Merck didn't focus on tumor mutational burden in its trial; it separated patients into groups based on their cancers' level of expression of a marker called PD-L1 but said the combination with Keytruda worked better than chemo alone regardless of patients' PD-L1 status.
The trial focused on a measure known as overall survival — how long patients live — as well as one known as progression-free survival, or how long patients live without their cancer growing.
After a median follow-up of 10.5 months, patients in the chemo-only arm of Merck's trial lived for a median of 11.3 months. Those taking Keytruda along with chemo lived long enough so that a median overall survival duration wasn't met after the 10.5-month follow-up.
"People clearly are living longer," Merck Research Laboratories President Dr. Roger Perlmutter said in an interview. "That's a very dramatic result."

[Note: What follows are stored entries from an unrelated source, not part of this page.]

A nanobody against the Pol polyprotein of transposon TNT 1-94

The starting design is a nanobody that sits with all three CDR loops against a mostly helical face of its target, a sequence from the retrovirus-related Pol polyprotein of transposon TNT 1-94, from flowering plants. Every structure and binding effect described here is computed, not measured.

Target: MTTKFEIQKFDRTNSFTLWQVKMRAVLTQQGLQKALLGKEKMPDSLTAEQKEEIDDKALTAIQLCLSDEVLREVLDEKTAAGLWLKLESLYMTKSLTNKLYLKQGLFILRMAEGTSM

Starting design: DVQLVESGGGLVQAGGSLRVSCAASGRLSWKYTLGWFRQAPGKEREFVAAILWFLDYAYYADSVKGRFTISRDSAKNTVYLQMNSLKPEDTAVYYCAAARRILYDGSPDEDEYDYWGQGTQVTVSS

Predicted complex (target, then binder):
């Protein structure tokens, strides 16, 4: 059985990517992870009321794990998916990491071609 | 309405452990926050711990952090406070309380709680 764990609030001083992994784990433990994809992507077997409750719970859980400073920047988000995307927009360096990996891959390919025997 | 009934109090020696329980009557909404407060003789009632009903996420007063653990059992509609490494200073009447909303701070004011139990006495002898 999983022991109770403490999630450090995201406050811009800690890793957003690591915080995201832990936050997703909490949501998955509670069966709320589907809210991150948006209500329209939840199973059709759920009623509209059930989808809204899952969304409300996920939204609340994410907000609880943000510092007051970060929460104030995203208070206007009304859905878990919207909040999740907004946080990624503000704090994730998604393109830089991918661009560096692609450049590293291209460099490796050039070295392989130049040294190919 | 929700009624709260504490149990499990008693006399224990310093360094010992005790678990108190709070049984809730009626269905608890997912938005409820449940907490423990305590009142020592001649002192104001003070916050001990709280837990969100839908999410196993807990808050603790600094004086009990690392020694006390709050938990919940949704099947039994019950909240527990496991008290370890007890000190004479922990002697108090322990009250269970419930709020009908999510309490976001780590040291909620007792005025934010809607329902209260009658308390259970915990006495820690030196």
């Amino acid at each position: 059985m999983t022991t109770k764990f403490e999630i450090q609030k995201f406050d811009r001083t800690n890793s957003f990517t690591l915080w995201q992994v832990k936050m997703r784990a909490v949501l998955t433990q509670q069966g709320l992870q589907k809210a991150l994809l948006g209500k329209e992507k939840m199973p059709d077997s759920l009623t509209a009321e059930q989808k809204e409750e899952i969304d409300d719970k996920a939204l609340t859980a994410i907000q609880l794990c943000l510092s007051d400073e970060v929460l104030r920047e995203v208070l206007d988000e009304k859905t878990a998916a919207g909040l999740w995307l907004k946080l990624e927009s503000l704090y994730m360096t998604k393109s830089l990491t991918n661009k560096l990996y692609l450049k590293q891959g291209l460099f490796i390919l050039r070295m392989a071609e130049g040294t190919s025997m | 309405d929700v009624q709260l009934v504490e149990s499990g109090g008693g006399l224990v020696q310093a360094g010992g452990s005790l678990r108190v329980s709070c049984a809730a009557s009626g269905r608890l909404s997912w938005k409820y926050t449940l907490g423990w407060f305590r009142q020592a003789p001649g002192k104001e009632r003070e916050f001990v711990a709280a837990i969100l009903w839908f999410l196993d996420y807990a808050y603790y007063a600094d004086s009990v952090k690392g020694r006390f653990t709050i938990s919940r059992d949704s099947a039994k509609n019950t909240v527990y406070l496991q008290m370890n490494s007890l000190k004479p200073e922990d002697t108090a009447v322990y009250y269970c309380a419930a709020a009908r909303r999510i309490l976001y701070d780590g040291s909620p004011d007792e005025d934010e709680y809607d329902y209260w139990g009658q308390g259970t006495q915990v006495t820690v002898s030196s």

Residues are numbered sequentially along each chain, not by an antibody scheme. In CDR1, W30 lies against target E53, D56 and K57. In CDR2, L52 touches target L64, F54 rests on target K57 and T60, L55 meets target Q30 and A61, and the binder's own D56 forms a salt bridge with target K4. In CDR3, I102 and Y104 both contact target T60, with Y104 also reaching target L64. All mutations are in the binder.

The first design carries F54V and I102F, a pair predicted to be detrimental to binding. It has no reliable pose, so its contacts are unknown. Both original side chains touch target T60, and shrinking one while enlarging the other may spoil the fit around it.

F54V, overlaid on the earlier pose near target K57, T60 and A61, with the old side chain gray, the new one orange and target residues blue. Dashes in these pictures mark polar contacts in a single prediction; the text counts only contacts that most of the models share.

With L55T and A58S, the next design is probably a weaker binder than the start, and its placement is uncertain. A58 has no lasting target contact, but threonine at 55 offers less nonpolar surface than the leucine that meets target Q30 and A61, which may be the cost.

Bristol-Myers also said the benefit conferred by its drug combination over chemotherapy was observed regardless of PD-L1 status. Its results focused on progression-free survival, following patients for a minimum of 11.5 months. It said overall survival data "are still maturing."
Safety and cost are also important considerations for the medicines; Merck's Keytruda showed a safety profile consistent with previous studies, such as nausea, anemia and fatigue, but also was linked to a higher rate of acute kidney injury, Gandhi said.
Bristol's Opdivo and Yervoy combination showed a lower rate of higher-grade safety events than chemotherapy, at 31 percent versus 36 percent.
Merck may have the advantage when it comes to cost, according to Cowen, which noted chemotherapy as the combination drug costs less than a second immunotherapy medicine. Keytruda and Opdivo alone are both priced at about $150,000 a year; Yervoy can add about $100,000 to the Bristol combination's price tag.